Kolatkar was, among other things, one of the great cartographers of Bombay. His poetry
records the city at street level, from the democratic spaces being left behind—and now mostly
disappeared—in the rapidly modernizing and homogenizing megalopolis. He observes with an
eye sometimes documentarian (as in the wonderful sequence “Breakfast Time at Kala
Ghoda”), sometimes elliptical (as in this poem) but always unsentimental. The poet, as
marginal—if not in the same way—as the subjects and scenes he records, writes them into the
city’s memory.
“Irani Restaurant Bombay” was written in the late 1960s but was only posthumously published
in the collection, The Boatride and Other Poems. Like some (many?) of his other poems in
English it is a poem that existed first in Marathi before being recreated (rather than
translated) in English. It takes as its scene and subject one of Bombay’s iconic spaces, the
Irani restaurant or cafe. Now almost entirely extinct in its natural form, existing mostly as
fetish in the decor of restaurants such as Dishoom in London or
the Sodabottleopenerwala chain in India, Irani restaurants were central to the cosmopolitan
and artistic life of the city.

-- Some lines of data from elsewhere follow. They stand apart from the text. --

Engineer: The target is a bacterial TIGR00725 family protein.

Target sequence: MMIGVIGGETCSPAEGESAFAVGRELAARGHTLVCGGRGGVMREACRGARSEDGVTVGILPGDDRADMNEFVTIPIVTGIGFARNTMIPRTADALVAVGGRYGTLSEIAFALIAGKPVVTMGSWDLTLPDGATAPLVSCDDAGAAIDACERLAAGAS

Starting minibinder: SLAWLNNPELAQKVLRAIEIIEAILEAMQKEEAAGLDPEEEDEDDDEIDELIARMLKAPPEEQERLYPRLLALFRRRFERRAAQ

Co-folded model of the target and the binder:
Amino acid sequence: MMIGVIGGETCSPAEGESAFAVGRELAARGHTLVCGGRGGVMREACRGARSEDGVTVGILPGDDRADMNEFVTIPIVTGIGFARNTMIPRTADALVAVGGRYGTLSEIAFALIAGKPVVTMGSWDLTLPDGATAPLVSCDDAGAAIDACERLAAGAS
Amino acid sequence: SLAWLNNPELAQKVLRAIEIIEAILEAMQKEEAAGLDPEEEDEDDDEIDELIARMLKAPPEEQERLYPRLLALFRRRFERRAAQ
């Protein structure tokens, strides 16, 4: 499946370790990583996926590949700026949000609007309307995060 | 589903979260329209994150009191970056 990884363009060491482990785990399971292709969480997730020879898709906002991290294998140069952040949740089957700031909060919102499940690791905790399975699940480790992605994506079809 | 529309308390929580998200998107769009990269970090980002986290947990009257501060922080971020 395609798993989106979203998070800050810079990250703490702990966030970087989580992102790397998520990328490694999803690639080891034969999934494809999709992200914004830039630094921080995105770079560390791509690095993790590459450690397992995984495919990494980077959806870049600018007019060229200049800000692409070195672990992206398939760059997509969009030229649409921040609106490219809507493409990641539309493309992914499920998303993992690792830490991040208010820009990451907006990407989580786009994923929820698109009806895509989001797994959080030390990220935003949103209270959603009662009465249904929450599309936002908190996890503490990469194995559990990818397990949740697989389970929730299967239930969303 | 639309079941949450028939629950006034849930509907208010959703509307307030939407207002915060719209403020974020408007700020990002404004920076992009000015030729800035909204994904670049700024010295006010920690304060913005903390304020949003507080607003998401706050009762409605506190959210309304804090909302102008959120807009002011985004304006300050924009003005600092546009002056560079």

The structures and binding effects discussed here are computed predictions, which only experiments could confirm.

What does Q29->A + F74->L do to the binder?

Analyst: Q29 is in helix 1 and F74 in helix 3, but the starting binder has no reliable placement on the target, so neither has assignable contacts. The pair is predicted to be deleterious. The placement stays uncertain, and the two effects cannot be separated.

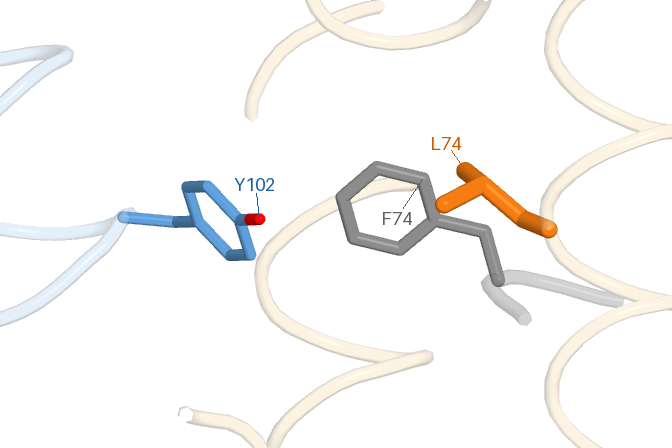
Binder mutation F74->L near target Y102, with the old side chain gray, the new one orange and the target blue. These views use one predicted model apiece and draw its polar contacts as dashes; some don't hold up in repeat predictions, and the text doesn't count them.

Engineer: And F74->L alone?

Kolatkar and his friends would meet regularly at one of these
restaurants, the Wayside Inn (now gone)—a location invoked directly in his poem, “The Rat-
poison Man’s Lunch Hour”, and where decades earlier Babasaheb Ambedkar (also invoked in
that poem) wrote swathes of the Indian Constitution.

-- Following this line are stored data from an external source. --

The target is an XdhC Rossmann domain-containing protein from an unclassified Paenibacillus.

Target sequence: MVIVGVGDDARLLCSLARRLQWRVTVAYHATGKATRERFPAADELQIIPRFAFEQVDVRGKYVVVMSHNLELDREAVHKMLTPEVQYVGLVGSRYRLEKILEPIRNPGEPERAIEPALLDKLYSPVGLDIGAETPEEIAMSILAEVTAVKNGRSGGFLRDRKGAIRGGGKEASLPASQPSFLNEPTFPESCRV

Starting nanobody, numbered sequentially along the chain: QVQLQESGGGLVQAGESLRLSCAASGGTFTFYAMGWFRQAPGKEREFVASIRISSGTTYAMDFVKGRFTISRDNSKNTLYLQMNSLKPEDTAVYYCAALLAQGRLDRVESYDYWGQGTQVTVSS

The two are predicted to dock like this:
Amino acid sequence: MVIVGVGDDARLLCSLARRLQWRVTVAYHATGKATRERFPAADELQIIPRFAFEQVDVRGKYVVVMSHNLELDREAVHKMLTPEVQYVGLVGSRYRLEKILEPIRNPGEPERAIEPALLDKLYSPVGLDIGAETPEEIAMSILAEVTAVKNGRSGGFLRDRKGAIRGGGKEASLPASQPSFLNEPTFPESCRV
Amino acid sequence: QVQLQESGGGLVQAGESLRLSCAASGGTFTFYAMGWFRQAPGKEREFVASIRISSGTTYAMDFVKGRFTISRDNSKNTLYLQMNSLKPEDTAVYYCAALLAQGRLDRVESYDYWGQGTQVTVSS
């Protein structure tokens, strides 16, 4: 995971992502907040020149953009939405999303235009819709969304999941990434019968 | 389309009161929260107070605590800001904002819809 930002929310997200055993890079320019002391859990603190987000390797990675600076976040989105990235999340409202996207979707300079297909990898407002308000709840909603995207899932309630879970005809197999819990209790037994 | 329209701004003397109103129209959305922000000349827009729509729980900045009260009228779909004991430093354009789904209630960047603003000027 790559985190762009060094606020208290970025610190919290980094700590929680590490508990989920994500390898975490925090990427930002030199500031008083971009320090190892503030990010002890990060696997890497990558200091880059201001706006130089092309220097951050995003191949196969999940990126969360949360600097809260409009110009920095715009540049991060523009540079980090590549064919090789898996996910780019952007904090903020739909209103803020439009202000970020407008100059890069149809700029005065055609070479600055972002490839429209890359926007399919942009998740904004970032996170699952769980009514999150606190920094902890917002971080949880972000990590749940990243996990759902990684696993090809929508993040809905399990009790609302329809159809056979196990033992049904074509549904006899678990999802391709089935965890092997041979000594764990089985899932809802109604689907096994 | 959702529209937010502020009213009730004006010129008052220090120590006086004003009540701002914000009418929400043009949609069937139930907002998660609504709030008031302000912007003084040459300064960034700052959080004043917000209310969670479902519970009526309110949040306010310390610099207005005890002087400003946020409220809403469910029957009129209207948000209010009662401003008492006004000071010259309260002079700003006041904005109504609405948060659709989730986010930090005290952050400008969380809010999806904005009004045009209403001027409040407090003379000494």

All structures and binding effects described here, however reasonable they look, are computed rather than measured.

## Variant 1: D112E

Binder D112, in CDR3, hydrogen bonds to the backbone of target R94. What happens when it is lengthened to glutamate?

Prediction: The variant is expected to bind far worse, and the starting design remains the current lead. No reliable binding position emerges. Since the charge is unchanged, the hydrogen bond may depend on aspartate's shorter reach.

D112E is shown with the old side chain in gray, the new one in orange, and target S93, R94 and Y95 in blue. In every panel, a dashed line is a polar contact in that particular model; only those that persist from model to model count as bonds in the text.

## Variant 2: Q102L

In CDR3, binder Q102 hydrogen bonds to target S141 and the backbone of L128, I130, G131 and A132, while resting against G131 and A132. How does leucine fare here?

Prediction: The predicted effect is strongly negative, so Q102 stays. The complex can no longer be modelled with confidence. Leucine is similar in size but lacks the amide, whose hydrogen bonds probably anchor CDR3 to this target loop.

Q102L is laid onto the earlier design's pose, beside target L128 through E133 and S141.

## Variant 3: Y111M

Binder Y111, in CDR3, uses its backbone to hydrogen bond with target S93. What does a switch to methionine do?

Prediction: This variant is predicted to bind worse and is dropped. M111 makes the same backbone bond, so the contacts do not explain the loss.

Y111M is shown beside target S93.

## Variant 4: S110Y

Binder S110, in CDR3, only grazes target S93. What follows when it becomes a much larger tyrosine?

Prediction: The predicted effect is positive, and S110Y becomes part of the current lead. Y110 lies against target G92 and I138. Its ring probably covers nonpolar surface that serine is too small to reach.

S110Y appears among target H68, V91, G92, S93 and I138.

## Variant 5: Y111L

My understanding is that the restaurant in this poem is not the Wayside Inn or any other
individual Irani restaurant but a composite of several that Kolatkar frequented. What he’s after
here, at any rate, is not the recording of a particular space but the evocation of a particular
mood and subject position: that of the loafer (if you want to be fancy and French you could say
the flaneur). The loafer who is both observing and being observed in this poem does not eat or
drink anything—is the glass of water his? nobody is eating the decomposing cake. He
observes the scene and the poem observes him. The rhyme scheme is maintained (abab cdcd
and so on) but the lines are of variable length, the enjambment taking us from one image and
thought into another. The rhyme offers an order that never quite becomes available—images
proliferate but meaning eludes us.
The mood, however, does not. This is not an easy poem but—at the risk of lapsing into banality
—it evokes the ineffable lassitude, the rich solitude available uniquely in spaces as public as
restaurants and cafes, particularly ones like Irani restaurants that seem not to be interested
in the passing of capitalistic time—though, of course, they have mostly been consumed by it.

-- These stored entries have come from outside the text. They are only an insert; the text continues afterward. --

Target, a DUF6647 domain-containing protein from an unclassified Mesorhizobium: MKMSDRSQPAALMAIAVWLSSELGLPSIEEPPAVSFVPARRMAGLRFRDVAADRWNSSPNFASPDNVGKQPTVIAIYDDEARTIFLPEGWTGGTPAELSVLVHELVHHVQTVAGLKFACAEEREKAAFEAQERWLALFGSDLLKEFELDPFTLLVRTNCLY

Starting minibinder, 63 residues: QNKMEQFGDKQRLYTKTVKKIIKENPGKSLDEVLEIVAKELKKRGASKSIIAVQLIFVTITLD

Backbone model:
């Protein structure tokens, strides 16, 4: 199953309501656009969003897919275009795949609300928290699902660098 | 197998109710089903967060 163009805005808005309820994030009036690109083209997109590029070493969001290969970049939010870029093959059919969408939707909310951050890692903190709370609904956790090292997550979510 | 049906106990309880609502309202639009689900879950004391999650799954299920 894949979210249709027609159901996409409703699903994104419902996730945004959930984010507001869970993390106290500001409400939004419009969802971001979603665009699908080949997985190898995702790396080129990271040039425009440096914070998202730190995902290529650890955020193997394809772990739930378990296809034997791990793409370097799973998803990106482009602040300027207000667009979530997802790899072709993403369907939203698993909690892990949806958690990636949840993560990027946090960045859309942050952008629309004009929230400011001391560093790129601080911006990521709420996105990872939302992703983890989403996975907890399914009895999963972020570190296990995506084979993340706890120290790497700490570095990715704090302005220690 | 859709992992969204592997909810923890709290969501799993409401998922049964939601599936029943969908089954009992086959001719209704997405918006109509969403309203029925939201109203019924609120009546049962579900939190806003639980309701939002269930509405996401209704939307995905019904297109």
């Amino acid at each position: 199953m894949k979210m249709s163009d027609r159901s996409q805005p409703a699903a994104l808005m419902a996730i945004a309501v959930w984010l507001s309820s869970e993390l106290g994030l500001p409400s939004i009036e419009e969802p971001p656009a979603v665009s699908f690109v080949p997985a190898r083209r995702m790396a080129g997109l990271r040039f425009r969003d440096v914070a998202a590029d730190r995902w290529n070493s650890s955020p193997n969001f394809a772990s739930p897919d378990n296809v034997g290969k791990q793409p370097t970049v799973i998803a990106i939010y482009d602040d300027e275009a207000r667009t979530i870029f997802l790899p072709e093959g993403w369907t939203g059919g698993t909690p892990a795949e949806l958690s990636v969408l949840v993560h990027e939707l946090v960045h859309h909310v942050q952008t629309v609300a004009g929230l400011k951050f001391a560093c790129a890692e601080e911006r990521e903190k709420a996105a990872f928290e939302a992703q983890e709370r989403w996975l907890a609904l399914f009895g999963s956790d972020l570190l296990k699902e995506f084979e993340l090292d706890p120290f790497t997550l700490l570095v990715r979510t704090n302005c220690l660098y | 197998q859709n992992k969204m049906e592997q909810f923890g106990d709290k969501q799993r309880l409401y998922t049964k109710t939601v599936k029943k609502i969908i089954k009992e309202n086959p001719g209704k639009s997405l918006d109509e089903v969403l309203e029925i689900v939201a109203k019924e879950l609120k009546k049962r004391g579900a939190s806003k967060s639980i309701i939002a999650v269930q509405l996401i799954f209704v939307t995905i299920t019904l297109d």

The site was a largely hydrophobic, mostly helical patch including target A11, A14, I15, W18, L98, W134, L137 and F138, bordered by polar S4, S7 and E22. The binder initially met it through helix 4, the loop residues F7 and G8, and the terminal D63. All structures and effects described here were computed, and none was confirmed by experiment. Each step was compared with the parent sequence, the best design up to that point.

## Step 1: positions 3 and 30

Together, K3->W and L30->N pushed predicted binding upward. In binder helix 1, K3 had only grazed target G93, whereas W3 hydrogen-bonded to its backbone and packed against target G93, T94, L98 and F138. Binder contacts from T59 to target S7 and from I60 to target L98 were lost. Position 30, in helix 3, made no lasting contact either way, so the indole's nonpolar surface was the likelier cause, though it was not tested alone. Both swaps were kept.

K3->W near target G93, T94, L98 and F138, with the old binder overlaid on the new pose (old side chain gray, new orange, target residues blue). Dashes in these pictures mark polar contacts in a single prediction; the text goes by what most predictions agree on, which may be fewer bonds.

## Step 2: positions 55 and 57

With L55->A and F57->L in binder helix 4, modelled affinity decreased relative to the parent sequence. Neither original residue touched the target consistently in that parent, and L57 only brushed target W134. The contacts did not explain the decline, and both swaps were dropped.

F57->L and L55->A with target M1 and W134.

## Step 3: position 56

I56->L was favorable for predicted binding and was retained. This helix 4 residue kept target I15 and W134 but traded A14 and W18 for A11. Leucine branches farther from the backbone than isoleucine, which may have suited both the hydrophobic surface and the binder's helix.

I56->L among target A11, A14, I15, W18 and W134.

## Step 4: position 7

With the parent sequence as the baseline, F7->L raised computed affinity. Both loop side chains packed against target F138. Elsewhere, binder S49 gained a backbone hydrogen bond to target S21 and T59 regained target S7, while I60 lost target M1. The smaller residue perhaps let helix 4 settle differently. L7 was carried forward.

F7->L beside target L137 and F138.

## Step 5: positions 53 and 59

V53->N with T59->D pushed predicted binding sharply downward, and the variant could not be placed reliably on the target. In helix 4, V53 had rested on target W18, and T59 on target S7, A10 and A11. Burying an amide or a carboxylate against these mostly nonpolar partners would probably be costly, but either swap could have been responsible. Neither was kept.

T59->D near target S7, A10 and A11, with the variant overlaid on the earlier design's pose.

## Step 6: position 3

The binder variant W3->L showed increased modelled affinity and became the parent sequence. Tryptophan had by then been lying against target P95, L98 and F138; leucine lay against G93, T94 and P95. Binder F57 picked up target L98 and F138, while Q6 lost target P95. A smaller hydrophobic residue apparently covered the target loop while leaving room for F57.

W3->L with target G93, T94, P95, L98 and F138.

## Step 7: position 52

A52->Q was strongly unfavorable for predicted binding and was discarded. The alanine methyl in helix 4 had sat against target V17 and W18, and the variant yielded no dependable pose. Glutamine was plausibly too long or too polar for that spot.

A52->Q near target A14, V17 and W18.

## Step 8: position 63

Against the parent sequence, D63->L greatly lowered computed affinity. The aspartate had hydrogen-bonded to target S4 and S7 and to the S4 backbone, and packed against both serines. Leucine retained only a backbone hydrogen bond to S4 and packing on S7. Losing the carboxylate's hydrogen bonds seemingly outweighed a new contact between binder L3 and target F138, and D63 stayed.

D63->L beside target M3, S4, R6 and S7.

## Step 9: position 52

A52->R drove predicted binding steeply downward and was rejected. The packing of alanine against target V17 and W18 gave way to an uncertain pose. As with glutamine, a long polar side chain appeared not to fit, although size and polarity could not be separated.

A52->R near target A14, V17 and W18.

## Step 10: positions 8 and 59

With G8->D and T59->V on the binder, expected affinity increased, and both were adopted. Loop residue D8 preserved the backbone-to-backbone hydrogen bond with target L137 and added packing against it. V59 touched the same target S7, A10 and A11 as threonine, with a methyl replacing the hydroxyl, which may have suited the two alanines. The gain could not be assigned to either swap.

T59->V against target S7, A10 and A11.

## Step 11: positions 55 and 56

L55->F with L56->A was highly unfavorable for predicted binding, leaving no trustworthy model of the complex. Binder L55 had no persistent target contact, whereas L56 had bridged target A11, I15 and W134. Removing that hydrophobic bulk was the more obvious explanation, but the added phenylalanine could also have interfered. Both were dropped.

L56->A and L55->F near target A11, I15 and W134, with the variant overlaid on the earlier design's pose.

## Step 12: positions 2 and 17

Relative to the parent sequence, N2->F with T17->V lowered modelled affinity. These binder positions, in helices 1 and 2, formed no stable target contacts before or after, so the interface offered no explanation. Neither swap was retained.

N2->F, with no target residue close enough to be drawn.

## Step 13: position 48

You can find this poem and all of Kolatkar’s English language poetry—as well as some of his
translations from Marathi—in the excellent Arun Kolatkar: Collected Poems in English, edited by
his friend Arvind Krishna Mehrotra. (The image on the cover of is a photograph of Kolatkar at
the Wayside Inn.) The publisher is Bloodaxe, who also published Dharker’s I Speak for the Devil.
The only other extant publication of Kolatkar’s poetry that I know of is an edition of Jejuri, his
most famous work, brought out by the New York Review of Books in 2005 (a scant 30 years
after its original publication). You could buy that but you’re much better off getting a used
copy of the Collected Poems off Alibris. It’s got all of Jejuri in it and a lot else besides.
One bit of literary trivia in closing: the character of Bhupen Gandhi, a minor but important
character in Salman Rushdie’s The Satanic Verses is modeled on Kolatkar.